◆ **Required action**:
Nothing outside the range is wanted. Repeat exactly the lines below from the one with "As a result of L14F/D47P, computed" through the one with "I41N facing the".

:: Dataset content

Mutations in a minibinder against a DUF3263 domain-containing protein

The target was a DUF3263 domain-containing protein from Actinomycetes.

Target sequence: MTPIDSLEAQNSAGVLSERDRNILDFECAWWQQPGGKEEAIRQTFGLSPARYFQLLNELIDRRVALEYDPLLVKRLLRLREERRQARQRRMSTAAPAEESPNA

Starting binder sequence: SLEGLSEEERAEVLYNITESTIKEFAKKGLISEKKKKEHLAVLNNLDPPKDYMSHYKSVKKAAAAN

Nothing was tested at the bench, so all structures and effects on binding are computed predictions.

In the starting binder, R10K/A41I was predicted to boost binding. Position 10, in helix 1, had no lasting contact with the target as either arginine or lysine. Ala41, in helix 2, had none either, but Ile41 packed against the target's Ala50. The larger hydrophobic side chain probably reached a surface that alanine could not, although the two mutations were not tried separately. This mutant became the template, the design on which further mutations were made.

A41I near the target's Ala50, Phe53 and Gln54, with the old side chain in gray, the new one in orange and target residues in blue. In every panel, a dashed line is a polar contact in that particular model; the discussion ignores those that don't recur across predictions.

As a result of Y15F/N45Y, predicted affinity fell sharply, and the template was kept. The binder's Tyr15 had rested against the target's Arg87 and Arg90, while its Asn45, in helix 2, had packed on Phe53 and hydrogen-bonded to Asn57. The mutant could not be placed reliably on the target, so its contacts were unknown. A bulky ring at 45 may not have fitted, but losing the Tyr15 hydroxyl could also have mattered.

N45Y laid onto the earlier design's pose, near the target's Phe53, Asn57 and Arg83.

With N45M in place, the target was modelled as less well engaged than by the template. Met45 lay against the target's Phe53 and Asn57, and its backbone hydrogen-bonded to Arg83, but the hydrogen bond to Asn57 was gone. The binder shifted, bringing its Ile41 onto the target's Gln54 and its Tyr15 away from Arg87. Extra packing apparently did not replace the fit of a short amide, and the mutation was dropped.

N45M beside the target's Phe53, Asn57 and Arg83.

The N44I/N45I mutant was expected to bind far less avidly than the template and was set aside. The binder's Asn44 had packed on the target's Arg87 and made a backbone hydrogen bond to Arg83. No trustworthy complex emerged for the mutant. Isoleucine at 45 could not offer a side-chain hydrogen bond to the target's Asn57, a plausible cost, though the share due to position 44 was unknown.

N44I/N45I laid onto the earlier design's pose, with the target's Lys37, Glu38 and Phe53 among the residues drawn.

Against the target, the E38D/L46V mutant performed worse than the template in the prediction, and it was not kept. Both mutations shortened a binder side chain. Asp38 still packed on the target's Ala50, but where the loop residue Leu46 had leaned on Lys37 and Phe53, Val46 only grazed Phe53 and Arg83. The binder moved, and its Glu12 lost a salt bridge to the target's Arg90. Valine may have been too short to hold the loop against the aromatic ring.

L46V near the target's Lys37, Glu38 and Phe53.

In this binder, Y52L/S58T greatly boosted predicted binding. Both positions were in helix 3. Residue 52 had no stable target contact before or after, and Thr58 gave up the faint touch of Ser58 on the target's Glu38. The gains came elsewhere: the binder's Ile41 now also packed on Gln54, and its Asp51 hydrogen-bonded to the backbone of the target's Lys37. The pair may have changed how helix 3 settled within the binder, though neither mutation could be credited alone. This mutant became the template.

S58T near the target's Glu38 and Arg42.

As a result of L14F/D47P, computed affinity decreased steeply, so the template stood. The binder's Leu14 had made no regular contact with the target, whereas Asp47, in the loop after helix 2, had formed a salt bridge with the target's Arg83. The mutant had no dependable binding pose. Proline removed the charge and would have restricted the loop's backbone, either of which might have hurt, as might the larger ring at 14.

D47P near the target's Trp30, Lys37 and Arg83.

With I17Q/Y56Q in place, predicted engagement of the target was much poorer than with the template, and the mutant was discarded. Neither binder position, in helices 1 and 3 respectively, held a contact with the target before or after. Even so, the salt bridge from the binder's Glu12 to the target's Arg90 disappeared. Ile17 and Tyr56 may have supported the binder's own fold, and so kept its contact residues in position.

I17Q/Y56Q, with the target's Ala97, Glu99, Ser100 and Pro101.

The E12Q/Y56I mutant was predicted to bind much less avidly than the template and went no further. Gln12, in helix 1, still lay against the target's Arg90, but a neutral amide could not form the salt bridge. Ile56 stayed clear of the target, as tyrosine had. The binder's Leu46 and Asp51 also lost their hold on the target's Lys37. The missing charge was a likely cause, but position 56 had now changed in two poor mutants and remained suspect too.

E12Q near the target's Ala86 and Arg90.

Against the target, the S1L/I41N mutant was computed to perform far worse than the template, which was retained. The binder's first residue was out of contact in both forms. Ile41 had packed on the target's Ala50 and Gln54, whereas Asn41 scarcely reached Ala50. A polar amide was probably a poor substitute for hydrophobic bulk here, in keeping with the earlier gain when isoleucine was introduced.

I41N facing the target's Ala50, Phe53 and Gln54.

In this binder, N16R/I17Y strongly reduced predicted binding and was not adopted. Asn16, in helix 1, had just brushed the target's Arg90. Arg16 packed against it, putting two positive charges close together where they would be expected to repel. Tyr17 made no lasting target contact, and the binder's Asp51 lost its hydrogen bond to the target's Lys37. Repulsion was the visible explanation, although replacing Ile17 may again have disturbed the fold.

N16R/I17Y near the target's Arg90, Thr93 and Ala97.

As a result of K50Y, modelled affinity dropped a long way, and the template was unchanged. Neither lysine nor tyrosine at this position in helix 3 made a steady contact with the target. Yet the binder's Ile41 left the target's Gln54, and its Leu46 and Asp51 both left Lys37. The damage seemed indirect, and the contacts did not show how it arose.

::::

◆ **Response for this exercise**:
As a result of L14F/D47P, computed affinity decreased steeply, so the template stood. The binder's Leu14 had made no regular contact with the target, whereas Asp47, in the loop after helix 2, had formed a salt bridge with the target's Arg83. The mutant had no dependable binding pose. Proline removed the charge and would have restricted the loop's backbone, either of which might have hurt, as might the larger ring at 14.

D47P near the target's Trp30, Lys37 and Arg83.

With I17Q/Y56Q in place, predicted engagement of the target was much poorer than with the template, and the mutant was discarded. Neither binder position, in helices 1 and 3 respectively, held a contact with the target before or after. Even so, the salt bridge from the binder's Glu12 to the target's Arg90 disappeared. Ile17 and Tyr56 may have supported the binder's own fold, and so kept its contact residues in position.

I17Q/Y56Q, with the target's Ala97, Glu99, Ser100 and Pro101.

The E12Q/Y56I mutant was predicted to bind much less avidly than the template and went no further. Gln12, in helix 1, still lay against the target's Arg90, but a neutral amide could not form the salt bridge. Ile56 stayed clear of the target, as tyrosine had. The binder's Leu46 and Asp51 also lost their hold on the target's Lys37. The missing charge was a likely cause, but position 56 had now changed in two poor mutants and remained suspect too.

E12Q near the target's Ala86 and Arg90.

Against the target, the S1L/I41N mutant was computed to perform far worse than the template, which was retained. The binder's first residue was out of contact in both forms. Ile41 had packed on the target's Ala50 and Gln54, whereas Asn41 scarcely reached Ala50. A polar amide was probably a poor substitute for hydrophobic bulk here, in keeping with the earlier gain when isoleucine was introduced.

I41N facing the target's Ala50, Phe53 and Gln54.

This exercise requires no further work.